### Record extracts
+ + + + + + +

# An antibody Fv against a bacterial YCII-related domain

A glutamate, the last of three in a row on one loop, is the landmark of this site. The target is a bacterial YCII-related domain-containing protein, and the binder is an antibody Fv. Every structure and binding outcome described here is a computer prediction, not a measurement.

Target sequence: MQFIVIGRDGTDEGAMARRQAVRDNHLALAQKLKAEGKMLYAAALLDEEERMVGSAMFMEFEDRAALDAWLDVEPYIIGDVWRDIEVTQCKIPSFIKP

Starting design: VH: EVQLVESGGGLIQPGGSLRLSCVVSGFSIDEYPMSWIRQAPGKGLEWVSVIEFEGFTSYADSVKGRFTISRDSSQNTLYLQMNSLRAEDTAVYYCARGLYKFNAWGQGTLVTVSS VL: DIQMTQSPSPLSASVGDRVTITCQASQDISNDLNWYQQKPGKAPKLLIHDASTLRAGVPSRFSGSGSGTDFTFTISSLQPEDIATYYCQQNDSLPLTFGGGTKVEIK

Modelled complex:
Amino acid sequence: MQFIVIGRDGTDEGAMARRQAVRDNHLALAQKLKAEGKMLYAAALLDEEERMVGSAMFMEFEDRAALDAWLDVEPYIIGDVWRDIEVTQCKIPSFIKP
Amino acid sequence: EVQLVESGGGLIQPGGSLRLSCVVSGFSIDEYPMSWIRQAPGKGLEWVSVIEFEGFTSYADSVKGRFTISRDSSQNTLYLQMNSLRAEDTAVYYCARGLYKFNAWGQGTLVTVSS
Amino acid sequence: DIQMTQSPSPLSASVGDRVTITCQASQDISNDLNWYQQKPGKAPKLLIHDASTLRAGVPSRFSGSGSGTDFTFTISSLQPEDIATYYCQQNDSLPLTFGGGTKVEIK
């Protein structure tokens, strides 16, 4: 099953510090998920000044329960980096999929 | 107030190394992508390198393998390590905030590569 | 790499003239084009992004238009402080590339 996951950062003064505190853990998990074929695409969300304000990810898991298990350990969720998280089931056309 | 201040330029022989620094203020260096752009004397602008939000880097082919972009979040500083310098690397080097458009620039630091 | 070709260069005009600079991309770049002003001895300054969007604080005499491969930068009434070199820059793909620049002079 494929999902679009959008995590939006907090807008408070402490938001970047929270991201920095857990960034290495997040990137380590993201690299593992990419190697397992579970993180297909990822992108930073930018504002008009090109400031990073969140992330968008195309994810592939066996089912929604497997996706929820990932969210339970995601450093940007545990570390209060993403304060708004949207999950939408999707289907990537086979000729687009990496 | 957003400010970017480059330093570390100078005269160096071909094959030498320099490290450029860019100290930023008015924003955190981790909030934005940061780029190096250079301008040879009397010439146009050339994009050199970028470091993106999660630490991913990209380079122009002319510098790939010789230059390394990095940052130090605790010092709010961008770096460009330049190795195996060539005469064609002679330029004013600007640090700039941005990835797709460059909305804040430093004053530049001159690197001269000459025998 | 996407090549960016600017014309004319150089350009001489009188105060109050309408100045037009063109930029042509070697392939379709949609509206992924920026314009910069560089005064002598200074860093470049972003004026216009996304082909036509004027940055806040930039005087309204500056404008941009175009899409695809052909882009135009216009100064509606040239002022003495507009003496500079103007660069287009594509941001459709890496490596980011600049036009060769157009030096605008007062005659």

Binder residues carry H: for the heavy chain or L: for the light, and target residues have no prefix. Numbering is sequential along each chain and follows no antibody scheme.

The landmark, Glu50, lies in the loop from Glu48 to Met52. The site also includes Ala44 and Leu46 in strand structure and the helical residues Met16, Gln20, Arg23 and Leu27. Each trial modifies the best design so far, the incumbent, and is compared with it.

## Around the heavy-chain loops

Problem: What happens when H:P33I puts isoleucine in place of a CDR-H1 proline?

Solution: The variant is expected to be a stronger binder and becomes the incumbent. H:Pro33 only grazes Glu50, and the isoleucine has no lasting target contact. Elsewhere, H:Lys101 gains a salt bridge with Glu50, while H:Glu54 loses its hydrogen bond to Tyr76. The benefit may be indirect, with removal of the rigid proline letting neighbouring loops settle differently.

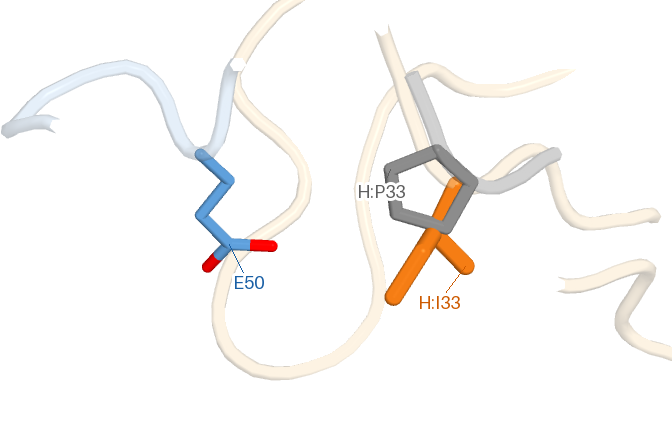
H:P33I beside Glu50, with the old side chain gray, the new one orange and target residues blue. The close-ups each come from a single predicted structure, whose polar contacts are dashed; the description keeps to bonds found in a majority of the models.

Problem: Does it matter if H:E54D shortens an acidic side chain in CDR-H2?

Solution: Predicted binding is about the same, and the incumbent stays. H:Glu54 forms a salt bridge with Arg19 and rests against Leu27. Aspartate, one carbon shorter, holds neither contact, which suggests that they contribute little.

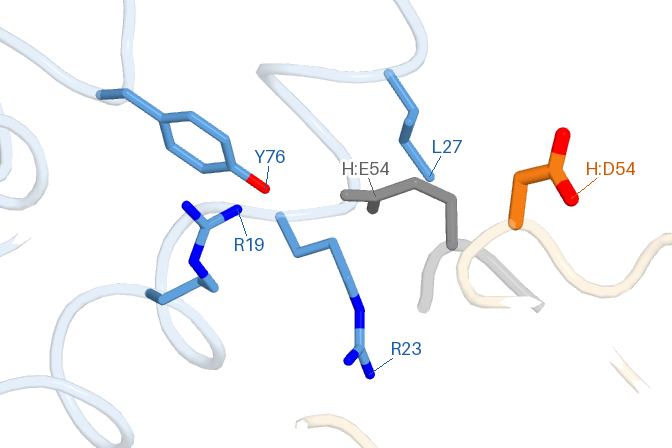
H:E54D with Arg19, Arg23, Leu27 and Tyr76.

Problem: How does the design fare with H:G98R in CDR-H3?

+ + + + + + +

### Aim of the exercise
Take every line above that includes "Solution" and list it.

### Task output
Solution: The variant is expected to be a stronger binder and becomes the incumbent. H:Pro33 only grazes Glu50, and the isoleucine has no lasting target contact. Elsewhere, H:Lys101 gains a salt bridge with Glu50, while H:Glu54 loses its hydrogen bond to Tyr76. The benefit may be indirect, with removal of the rigid proline letting neighbouring loops settle differently.
Solution: Predicted binding is about the same, and the incumbent stays. H:Glu54 forms a salt bridge with Arg19 and rests against Leu27. Aspartate, one carbon shorter, holds neither contact, which suggests that they contribute little.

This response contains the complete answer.